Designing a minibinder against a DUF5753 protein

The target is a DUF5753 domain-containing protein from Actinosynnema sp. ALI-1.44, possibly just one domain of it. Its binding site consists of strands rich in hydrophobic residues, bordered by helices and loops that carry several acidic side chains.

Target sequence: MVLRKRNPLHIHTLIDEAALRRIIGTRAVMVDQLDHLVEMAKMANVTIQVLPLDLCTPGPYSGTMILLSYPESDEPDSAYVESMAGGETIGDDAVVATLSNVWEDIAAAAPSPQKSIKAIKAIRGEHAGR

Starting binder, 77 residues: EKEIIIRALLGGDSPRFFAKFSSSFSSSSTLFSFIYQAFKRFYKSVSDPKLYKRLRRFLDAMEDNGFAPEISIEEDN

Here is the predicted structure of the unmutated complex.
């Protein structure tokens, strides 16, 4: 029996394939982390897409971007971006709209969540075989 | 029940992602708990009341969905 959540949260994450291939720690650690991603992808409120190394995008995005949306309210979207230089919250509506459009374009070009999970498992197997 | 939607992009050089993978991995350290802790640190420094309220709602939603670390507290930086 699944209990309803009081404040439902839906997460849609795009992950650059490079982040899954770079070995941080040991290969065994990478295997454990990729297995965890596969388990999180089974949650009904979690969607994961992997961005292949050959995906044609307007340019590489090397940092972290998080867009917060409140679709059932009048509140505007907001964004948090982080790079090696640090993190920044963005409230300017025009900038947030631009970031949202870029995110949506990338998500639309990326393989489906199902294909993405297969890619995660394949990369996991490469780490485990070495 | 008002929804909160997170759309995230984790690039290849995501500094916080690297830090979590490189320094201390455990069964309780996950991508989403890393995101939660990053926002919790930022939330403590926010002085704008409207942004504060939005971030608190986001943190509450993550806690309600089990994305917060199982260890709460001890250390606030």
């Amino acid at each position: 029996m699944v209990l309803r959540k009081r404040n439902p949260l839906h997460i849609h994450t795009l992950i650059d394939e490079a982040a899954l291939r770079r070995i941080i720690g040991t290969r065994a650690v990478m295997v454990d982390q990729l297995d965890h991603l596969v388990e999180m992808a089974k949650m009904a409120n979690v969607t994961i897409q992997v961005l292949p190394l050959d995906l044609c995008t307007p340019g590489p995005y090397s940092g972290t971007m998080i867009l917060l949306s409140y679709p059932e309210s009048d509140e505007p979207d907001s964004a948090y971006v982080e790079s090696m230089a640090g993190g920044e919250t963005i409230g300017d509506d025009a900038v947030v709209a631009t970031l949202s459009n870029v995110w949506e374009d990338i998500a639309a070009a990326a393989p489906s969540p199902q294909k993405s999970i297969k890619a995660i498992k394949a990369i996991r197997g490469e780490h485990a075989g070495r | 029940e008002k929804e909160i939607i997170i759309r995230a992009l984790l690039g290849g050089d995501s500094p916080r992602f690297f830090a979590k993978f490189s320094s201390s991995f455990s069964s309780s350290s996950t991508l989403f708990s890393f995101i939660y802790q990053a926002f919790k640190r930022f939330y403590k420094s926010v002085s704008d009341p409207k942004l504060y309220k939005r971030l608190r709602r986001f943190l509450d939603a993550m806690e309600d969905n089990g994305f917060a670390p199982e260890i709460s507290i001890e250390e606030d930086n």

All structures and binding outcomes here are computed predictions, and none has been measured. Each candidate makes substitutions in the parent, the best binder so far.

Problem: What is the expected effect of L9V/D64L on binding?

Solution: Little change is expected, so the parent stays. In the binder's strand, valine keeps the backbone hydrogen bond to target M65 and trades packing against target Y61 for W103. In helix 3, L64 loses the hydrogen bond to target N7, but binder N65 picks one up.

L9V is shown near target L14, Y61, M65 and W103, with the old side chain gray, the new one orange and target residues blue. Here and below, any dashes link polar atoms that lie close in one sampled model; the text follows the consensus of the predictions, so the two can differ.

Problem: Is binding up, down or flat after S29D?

------------------------

#### [What is needed]
The answer is the records above restated word for word from their opening line through the line that holds "The target is", both included, and nothing else.

#### [Your solution]
Designing a minibinder against a DUF5753 protein

The target is a DUF5753 domain-containing protein from Actinosynnema sp. ALI-1.44, possibly just one domain of it. Its binding site consists of strands rich in hydrophobic residues, bordered by helices and loops that carry several acidic side chains.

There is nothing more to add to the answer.